Incidence and Related Conditions

  • Osteomyelitis of the hand is rare and occurs in 6-10% of those patients with severe hand infections.
  • Incidence of osteomyelitis in children has recently increased.  
  • Hand hematogenous osteomyelitis is more common in children
  • Risk factors for osteomyelitis include:
    • Severe bone fracture or deep puncture wound (eg, animal bite)
    • Surgery to repair bones or replace joints
    • Implanted orthopedic hardware
    • Blood circulation disorders (eg, diabetes, peripheral artery disease, sickle cell disease)
    • Use of IV lines or catheters (eg, dialysis machine tubing, urinary catheters)
    • IV drug abuse
    • Immunocompromised patients are at higher risk

Differential Diagnosis

  • Acute calcium deposition
  • Acute nonspecific flexor tenosynovitis
  • Brown recluse spider bites
  • Cellulitis
  • Crystalline deposition disease (eg, gout, pseudogout)
  • Foreign-body reactions
  • Fracture
  • Pyogenic granuloma
  • Rheumatic fever
  • Rheumatoid arthritis
ICD-10 Codes

OSTEOMYELITIS (UPPER EXTREMITY)

Diagnostic Guide Name

OSTEOMYELITIS (UPPER EXTREMITY)

ICD 10 Diagnosis, Single Code, Left Code, Right Code and Bilateral Code

DIAGNOSIS SINGLE CODE ONLY LEFT RIGHT BILATERAL (If Available)
OSTEOMYELITIS (UPPER EXTREMITY) RADIUS AND ULNA   M86.132 M86.131  
OSTEOMYELITIS (UPPER EXTREMITY) HAND   M86.142 M86.141  

ICD-10 Reference

Reproduced from the International statistical classification of diseases and related health problems, 10th revision, Fifth edition, 2016. Geneva, World Health Organization, 2016 https://apps.who.int/iris/handle/10665/246208

Clinical Presentation Photos and Related Diagrams
Osteomyelitis
  • Osteomyelitis and septic joint with bone loss (arrow) after open fracture and crush injury.
    Osteomyelitis and septic joint with bone loss (arrow) after open fracture and crush injury.
  • Osteomyelitis of the distal phalanx after unsuccessful treatment of chronic paronychia and subungual infection in a diabetic patient.
    Osteomyelitis of the distal phalanx after unsuccessful treatment of chronic paronychia and subungual infection in a diabetic patient.
Symptoms
Fever or chills
Pain, swelling, warmth, and redness in the infected area
Myalgia and/or arthralgia
Irritability or lethargy in young children
Night sweats
Weight loss
History of prior penetrating trauma or surgery
Typical History

The typical patient, most likely a child or an adult aged >50 years, may present with complaints of recent-onset pain, swelling, or discomfort in the hand or upper extremity.
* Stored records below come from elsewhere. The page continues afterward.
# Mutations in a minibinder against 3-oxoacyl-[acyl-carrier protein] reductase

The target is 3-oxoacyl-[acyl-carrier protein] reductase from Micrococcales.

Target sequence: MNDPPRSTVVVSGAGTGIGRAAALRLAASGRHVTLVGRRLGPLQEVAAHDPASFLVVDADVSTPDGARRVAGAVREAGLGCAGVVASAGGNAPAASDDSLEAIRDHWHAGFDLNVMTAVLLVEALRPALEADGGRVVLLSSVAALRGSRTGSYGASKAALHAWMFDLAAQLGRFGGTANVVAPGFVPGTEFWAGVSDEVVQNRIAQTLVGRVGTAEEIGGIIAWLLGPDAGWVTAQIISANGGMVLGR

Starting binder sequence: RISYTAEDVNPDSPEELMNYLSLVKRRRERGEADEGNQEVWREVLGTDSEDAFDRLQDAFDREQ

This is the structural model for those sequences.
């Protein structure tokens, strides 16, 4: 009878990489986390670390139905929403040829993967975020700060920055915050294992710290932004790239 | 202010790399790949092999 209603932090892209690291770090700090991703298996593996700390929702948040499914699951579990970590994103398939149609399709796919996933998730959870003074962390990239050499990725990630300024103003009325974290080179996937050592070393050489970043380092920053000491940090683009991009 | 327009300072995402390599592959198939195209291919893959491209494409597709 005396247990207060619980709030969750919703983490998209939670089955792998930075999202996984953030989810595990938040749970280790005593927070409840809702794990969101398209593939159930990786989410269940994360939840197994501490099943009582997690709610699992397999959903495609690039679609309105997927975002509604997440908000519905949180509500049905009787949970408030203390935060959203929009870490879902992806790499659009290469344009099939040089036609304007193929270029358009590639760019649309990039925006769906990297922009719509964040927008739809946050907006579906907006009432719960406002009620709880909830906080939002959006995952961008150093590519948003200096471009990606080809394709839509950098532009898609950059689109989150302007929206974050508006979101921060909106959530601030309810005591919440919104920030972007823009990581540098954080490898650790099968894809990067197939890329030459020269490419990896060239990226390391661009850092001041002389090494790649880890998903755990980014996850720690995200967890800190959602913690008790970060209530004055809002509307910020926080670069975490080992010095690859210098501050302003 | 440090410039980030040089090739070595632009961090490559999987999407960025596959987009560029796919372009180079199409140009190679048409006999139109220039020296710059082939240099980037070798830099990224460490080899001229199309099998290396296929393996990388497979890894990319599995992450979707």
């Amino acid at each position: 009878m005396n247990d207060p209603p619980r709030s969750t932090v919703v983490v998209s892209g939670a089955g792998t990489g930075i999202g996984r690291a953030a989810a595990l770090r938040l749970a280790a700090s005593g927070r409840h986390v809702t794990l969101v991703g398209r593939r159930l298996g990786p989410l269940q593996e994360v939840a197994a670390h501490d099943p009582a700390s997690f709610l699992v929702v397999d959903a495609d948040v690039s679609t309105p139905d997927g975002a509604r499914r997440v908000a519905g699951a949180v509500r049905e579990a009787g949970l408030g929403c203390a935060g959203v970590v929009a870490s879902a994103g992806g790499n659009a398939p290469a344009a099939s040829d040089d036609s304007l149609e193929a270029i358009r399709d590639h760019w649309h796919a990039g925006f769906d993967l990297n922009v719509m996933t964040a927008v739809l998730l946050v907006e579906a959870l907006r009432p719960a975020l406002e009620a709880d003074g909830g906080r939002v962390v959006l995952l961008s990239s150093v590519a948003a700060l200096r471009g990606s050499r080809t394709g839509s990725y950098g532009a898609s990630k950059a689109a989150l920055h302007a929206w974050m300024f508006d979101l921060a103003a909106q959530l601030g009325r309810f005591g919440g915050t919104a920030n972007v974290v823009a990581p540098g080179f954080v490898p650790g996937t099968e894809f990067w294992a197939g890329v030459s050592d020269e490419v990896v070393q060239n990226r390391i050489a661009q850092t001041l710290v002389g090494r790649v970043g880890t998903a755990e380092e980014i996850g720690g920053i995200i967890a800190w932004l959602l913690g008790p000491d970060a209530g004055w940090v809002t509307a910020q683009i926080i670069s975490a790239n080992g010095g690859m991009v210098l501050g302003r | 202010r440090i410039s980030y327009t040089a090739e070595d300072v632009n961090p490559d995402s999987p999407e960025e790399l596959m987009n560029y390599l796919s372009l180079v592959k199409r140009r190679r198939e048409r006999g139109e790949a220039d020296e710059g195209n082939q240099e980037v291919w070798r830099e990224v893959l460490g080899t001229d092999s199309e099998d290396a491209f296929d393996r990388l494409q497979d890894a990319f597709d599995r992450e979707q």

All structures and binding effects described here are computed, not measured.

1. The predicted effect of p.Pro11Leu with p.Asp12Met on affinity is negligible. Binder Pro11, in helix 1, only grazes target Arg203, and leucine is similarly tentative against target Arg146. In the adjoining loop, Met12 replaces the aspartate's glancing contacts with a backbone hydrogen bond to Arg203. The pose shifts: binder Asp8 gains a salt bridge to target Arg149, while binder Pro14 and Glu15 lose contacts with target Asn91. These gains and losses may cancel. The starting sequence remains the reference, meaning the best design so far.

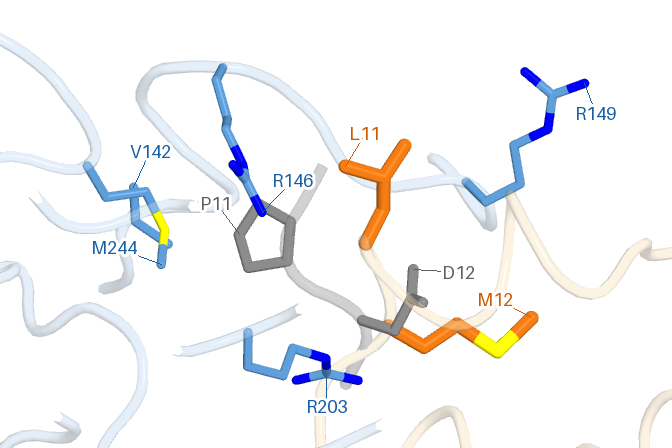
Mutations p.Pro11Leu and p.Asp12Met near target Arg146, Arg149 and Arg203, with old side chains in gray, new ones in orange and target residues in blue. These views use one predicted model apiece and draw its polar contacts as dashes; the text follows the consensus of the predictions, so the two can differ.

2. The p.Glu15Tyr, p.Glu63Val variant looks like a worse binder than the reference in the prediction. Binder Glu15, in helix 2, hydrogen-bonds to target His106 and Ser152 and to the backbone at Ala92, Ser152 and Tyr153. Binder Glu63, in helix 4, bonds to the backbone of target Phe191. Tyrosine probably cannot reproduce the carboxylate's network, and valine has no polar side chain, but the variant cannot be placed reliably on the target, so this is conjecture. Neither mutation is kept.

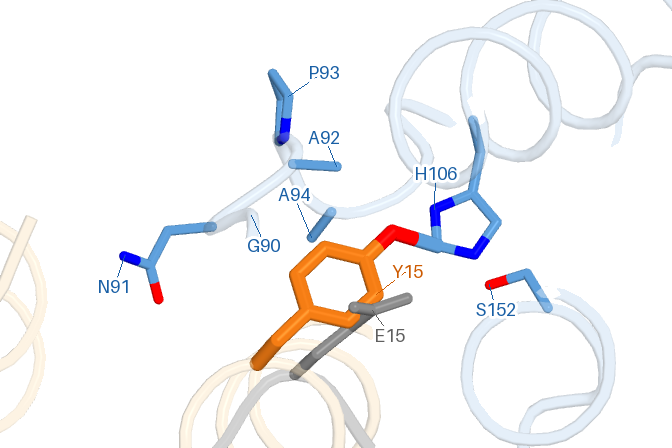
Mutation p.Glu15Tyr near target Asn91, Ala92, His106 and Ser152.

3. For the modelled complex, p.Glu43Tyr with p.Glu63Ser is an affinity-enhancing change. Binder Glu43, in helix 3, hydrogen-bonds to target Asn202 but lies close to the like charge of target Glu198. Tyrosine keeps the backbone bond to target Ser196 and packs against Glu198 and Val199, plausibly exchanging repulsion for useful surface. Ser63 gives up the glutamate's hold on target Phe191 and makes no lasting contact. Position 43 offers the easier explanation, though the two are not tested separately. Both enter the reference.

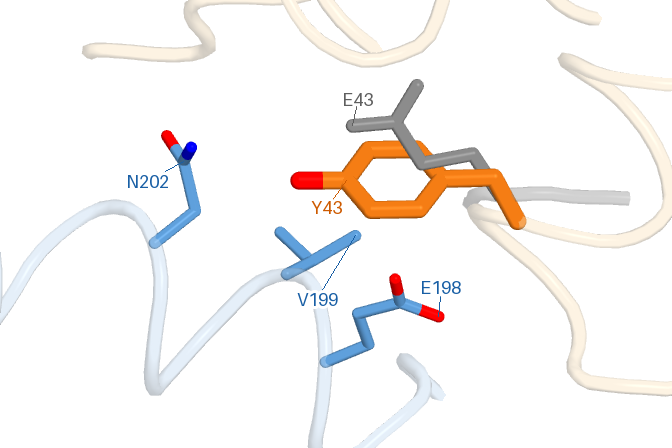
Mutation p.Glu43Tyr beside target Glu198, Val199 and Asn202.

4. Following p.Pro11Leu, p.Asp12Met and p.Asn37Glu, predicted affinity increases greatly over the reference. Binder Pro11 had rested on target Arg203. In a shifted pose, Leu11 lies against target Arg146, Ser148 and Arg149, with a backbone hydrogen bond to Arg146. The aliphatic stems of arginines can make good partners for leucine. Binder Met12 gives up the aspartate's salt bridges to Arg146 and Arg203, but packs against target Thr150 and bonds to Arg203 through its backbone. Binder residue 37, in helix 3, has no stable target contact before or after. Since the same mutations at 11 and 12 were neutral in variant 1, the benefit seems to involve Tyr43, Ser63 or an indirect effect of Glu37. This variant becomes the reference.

There may be recent fever or chills. The patient is unlikely to be able to pinpoint a specific precipitating event. Because there is a variety of risk factors for infection and possible osteomyelitis, the patient must be thoroughly questioned about (for example) recent travel, camping trips, previous surgery, blood circulation disorders, and implanted hardware. If symptoms are not of recent onset, then the differential diagnosis will narrow, as osteomyelitis is associated with rapid, aggressive progression. If a wound is chronic, patient factors such as smoking, compliance, associated medical comorbidities, and immunosuppression may be affecting wound healing. 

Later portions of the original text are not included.